What the task requires: The first line of the entries below, the line containing "Co-folded model of", and every line between them should be repeated exactly, and nothing else.

___ Given data ___

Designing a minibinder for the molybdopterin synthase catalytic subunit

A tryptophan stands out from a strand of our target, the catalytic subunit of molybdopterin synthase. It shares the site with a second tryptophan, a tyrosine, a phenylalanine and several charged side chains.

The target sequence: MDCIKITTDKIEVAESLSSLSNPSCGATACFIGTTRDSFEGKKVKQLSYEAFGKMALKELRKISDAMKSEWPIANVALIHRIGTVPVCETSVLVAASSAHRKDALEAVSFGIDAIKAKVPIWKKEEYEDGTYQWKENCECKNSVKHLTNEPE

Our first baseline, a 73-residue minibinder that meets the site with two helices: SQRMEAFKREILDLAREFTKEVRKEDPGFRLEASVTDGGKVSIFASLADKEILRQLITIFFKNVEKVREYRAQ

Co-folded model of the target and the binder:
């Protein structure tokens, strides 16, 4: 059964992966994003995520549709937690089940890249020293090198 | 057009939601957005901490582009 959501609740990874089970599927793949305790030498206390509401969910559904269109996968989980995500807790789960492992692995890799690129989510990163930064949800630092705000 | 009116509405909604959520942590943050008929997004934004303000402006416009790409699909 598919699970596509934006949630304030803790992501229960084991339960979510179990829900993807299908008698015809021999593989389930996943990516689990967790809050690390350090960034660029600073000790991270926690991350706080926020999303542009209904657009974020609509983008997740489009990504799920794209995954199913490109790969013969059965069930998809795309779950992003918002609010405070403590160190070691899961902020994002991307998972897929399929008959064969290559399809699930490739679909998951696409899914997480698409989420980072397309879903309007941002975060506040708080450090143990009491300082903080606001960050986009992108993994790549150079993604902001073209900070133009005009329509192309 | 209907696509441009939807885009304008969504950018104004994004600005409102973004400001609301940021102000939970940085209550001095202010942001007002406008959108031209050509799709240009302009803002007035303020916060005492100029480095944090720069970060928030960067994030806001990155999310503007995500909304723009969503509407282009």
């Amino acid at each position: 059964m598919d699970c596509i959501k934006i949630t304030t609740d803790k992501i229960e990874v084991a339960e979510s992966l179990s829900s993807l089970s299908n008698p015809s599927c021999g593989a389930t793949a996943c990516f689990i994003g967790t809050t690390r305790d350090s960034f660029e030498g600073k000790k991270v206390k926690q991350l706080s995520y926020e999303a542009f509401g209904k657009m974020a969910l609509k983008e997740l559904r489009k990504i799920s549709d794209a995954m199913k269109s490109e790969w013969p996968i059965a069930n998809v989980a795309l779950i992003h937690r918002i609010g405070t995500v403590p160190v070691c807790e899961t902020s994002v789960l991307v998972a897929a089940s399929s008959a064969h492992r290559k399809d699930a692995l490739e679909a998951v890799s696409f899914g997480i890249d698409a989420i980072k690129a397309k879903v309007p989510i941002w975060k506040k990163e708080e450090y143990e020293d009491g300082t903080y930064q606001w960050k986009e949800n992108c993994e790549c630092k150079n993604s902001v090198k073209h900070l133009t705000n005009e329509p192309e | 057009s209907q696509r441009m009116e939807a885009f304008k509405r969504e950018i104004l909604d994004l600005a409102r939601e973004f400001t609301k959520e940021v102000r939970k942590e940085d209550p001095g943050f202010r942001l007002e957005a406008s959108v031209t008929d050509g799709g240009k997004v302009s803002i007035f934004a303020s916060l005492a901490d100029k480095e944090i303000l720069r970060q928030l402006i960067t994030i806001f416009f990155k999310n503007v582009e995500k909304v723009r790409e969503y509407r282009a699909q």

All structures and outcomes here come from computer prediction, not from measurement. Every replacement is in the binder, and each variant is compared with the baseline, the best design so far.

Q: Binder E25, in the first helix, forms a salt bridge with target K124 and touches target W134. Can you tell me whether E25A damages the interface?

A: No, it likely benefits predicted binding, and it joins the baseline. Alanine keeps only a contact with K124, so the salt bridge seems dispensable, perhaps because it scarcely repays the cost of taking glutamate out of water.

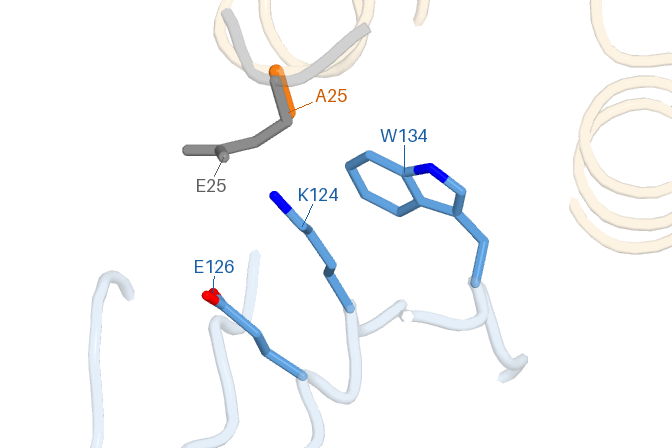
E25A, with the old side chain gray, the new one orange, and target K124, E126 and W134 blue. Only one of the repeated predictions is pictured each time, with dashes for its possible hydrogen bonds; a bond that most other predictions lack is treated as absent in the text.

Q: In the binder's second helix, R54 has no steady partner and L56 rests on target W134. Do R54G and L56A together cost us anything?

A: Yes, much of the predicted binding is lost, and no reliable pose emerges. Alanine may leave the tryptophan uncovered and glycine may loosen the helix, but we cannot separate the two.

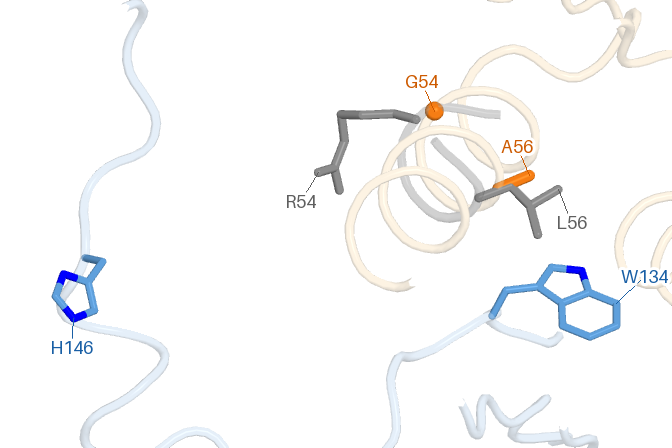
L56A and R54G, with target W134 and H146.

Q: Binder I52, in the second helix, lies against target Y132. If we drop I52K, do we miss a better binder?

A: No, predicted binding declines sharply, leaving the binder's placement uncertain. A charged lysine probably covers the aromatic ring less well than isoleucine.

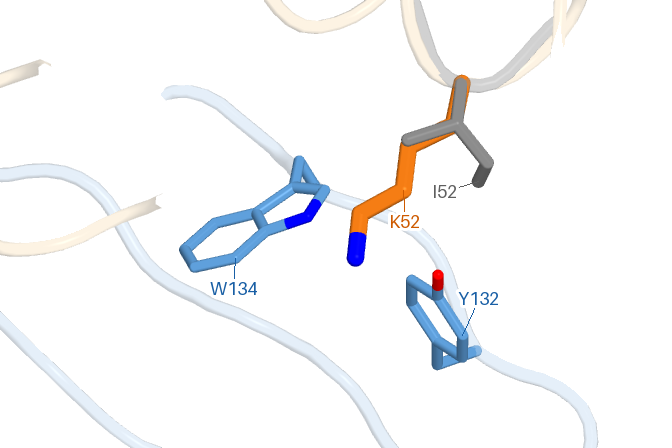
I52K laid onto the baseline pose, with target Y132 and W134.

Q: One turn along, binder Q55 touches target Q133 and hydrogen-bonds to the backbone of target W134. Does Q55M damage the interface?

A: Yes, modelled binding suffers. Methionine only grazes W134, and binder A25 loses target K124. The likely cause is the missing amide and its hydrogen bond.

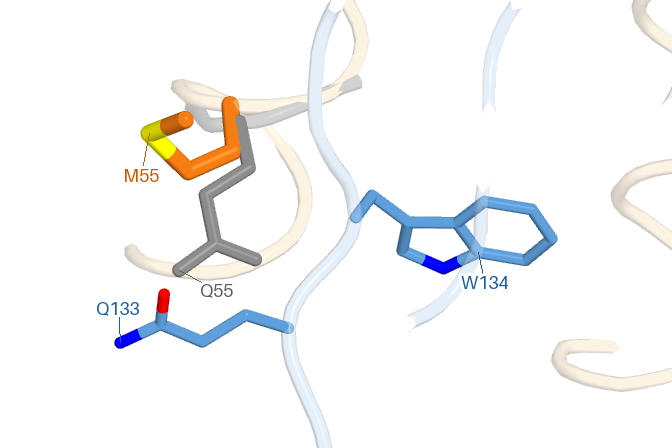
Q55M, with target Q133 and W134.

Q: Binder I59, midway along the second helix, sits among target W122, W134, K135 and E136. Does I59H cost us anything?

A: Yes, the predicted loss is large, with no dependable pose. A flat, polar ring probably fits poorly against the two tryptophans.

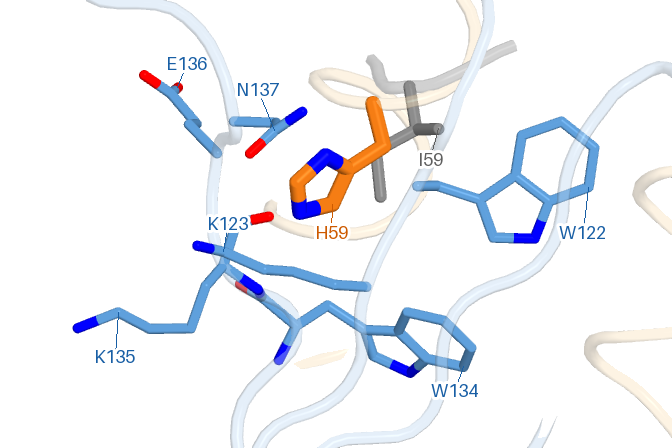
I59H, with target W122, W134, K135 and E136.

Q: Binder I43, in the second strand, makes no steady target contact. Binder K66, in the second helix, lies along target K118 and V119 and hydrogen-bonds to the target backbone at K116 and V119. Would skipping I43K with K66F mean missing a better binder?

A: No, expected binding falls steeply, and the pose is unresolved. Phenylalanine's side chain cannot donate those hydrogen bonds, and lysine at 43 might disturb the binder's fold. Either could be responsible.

___

Answer section:
Designing a minibinder for the molybdopterin synthase catalytic subunit

A tryptophan stands out from a strand of our target, the catalytic subunit of molybdopterin synthase. It shares the site with a second tryptophan, a tyrosine, a phenylalanine and several charged side chains.

The target sequence: MDCIKITTDKIEVAESLSSLSNPSCGATACFIGTTRDSFEGKKVKQLSYEAFGKMALKELRKISDAMKSEWPIANVALIHRIGTVPVCETSVLVAASSAHRKDALEAVSFGIDAIKAKVPIWKKEEYEDGTYQWKENCECKNSVKHLTNEPE

Our first baseline, a 73-residue minibinder that meets the site with two helices: SQRMEAFKREILDLAREFTKEVRKEDPGFRLEASVTDGGKVSIFASLADKEILRQLITIFFKNVEKVREYRAQ

Co-folded model of the target and the binder:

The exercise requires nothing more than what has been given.